━━━━━ Data shown
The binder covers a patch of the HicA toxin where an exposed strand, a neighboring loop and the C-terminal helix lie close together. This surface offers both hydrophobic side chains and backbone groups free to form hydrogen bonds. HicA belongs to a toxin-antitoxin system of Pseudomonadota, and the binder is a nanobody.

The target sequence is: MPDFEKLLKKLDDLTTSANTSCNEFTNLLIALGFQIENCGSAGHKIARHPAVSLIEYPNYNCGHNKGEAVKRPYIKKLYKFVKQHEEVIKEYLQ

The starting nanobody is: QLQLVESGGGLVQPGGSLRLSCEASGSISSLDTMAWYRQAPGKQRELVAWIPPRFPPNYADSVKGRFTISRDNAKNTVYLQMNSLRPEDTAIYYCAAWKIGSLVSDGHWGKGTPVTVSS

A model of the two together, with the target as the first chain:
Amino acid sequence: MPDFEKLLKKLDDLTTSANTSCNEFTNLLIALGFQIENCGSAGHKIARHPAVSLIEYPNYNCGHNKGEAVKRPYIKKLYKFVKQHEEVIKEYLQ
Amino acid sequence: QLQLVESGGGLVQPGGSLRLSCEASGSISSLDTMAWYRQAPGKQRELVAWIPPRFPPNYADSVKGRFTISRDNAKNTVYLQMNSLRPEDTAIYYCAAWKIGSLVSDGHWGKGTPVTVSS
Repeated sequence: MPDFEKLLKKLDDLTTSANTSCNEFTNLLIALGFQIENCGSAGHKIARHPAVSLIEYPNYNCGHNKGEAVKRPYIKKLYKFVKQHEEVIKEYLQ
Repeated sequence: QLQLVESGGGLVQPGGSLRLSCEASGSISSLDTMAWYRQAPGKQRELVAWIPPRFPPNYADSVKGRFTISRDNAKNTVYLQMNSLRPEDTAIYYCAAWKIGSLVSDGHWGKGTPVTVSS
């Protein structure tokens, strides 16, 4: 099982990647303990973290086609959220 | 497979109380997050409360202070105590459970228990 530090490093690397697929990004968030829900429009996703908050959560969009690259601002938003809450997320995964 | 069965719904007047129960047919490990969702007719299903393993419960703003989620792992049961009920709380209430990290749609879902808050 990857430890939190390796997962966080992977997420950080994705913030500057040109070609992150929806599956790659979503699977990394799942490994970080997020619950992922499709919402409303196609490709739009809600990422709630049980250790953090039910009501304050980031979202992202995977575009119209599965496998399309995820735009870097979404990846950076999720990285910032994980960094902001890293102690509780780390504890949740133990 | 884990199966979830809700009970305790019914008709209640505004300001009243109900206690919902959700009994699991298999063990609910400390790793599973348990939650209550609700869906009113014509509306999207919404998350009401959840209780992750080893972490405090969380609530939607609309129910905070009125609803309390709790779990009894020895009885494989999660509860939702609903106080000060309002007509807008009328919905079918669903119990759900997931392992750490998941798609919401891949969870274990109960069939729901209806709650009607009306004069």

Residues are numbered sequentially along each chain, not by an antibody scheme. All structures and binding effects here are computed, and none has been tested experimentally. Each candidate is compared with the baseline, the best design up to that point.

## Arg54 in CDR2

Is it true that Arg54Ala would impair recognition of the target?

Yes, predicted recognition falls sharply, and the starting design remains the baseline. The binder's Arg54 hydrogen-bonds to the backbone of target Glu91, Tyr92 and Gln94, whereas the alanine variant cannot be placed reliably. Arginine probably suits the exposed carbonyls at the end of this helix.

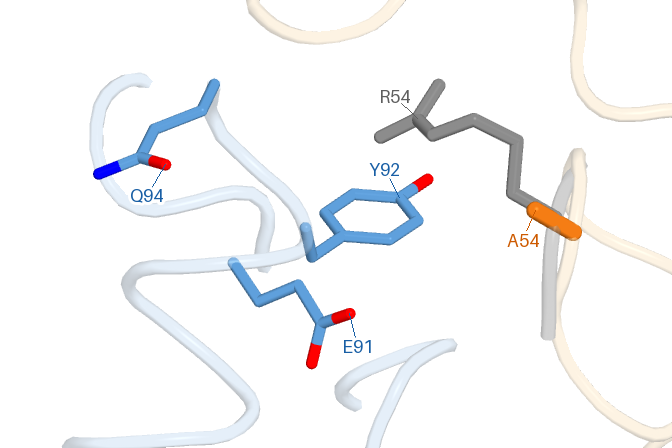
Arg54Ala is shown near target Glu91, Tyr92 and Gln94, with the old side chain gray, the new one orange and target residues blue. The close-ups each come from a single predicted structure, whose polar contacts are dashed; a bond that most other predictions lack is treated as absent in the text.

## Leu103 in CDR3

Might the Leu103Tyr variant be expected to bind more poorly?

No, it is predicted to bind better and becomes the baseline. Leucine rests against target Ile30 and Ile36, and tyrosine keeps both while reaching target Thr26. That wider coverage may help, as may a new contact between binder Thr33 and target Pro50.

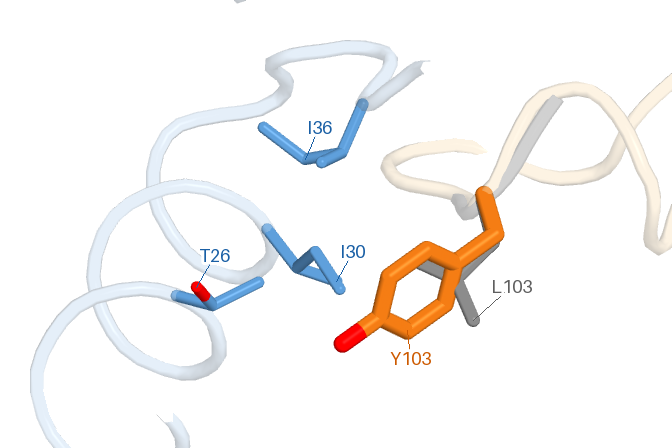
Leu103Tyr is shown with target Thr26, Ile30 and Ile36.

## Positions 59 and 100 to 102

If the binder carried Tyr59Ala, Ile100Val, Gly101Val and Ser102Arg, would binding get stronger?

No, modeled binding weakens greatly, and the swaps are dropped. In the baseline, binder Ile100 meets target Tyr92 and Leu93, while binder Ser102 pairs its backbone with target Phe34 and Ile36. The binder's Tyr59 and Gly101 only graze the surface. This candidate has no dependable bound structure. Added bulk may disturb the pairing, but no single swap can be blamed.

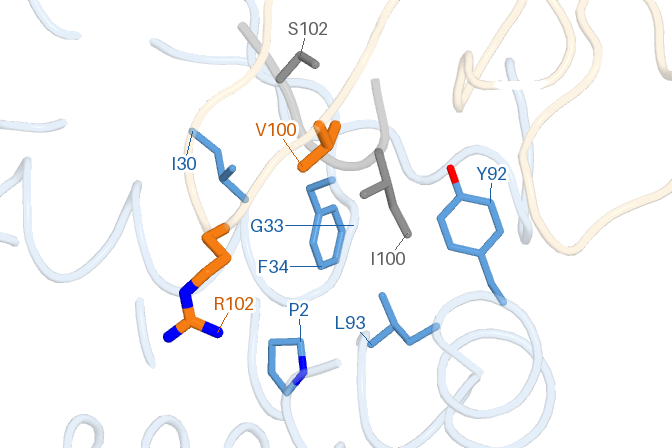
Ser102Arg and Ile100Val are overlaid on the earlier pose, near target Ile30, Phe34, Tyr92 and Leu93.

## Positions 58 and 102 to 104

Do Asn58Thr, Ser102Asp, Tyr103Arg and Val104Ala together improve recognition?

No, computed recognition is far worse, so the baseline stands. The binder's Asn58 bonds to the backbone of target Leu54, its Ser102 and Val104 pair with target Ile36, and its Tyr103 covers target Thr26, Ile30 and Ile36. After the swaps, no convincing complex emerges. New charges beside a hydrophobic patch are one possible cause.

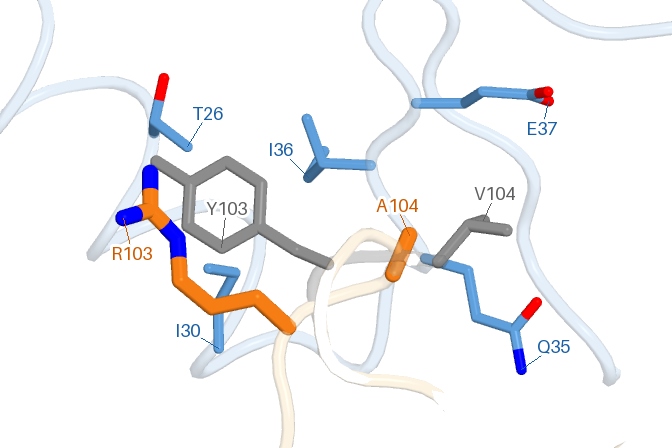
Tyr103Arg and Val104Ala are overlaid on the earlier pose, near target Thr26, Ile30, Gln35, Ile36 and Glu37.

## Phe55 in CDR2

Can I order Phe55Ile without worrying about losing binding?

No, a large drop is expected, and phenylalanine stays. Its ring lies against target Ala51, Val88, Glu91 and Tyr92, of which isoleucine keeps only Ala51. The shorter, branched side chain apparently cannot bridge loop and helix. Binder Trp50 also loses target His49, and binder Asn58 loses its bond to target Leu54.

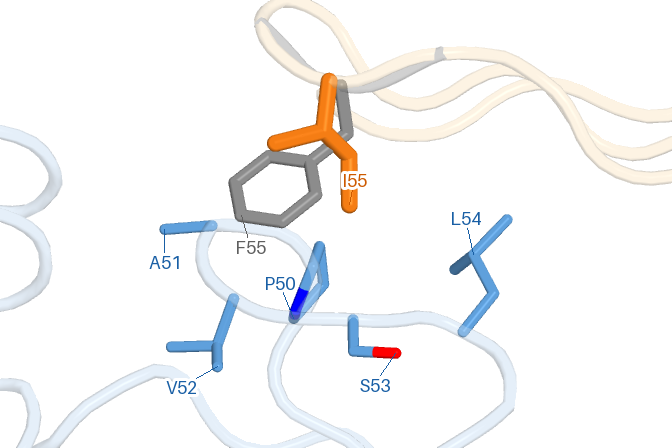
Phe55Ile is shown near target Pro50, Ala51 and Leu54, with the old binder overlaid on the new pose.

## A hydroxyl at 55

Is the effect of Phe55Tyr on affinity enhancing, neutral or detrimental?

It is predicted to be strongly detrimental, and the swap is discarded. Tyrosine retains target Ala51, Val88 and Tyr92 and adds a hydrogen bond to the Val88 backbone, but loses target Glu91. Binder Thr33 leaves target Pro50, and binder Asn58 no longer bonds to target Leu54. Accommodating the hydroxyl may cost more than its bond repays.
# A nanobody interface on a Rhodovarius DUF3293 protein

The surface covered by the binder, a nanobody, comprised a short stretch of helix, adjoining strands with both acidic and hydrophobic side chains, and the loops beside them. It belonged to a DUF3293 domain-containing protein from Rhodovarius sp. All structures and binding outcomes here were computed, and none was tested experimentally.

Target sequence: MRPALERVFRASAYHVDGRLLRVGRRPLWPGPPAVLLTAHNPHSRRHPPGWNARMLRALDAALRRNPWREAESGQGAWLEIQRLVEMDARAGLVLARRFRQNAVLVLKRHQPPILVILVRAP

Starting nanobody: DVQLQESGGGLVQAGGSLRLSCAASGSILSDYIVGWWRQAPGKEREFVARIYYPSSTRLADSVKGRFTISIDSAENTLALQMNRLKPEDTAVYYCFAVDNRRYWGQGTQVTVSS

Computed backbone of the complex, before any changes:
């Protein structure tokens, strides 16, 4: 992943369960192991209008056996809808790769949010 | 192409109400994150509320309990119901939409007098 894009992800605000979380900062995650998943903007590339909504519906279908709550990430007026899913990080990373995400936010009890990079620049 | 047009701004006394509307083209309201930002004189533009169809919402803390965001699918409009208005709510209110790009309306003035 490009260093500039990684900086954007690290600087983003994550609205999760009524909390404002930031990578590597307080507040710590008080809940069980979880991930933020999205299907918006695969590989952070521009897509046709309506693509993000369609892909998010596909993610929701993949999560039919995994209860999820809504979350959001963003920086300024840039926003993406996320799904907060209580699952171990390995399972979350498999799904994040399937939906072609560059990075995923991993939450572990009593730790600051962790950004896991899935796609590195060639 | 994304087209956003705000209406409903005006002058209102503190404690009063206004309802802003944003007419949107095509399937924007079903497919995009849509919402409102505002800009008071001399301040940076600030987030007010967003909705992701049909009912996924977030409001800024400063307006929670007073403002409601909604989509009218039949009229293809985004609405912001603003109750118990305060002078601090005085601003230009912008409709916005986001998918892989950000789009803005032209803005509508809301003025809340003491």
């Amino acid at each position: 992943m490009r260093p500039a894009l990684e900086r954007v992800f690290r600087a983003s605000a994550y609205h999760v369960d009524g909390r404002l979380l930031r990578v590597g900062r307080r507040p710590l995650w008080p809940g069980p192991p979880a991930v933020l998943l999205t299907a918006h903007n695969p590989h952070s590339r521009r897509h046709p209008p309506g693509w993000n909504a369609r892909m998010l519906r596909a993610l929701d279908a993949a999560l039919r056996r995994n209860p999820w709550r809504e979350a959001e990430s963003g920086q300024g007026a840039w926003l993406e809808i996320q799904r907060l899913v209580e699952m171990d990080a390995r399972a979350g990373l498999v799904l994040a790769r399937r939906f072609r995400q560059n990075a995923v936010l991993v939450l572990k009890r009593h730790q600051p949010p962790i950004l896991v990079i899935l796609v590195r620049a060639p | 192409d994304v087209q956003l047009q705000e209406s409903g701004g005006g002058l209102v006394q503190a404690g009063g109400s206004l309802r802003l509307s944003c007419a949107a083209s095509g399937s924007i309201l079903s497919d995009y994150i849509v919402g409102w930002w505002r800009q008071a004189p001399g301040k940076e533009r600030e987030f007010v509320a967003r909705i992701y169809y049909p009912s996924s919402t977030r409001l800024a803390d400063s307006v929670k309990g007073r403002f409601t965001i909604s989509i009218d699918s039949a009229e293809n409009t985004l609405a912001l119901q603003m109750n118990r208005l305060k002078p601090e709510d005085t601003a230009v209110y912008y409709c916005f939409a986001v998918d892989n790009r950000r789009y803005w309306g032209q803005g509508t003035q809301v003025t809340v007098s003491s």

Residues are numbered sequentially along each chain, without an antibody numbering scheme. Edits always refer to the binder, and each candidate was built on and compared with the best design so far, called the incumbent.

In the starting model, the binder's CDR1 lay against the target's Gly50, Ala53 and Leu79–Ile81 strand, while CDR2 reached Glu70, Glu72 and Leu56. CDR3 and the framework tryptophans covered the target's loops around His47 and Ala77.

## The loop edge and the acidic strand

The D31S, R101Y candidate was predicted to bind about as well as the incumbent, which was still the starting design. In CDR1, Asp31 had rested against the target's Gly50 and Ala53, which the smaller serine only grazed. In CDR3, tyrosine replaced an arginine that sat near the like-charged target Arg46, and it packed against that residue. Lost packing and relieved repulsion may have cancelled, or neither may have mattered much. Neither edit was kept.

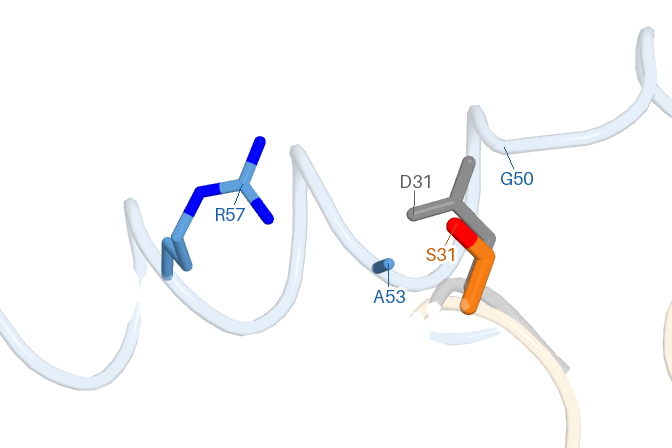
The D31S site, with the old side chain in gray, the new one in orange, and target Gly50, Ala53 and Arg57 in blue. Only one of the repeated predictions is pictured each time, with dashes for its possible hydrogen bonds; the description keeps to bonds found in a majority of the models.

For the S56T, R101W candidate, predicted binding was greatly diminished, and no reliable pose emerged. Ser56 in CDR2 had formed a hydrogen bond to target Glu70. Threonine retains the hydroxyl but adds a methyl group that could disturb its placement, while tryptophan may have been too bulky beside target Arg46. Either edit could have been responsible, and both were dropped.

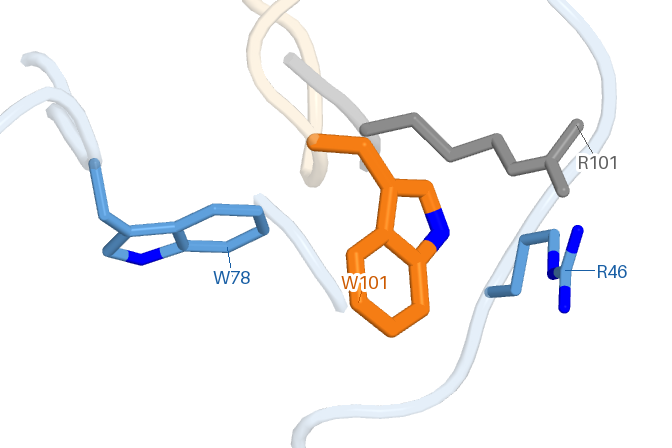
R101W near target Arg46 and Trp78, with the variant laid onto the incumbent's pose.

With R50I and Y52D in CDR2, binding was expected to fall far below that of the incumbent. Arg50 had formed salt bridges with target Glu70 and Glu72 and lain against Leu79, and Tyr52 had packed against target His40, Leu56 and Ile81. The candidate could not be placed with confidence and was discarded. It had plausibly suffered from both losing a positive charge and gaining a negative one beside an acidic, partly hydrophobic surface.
━━━━━━━━━━
■ **What you are asked to do**:
Please report every line in the entries above that holds the string "swaps".

■ **Reply**:
No, modeled binding weakens greatly, and the swaps are dropped. In the baseline, binder Ile100 meets target Tyr92 and Leu93, while binder Ser102 pairs its backbone with target Phe34 and Ile36. The binder's Tyr59 and Gly101 only graze the surface. This candidate has no dependable bound structure. Added bulk may disturb the pairing, but no single swap can be blamed.
No, computed recognition is far worse, so the baseline stands. The binder's Asn58 bonds to the backbone of target Leu54, its Ser102 and Val104 pair with target Ile36, and its Tyr103 covers target Thr26, Ile30 and Ile36. After the swaps, no convincing complex emerges. New charges beside a hydrophobic patch are one possible cause.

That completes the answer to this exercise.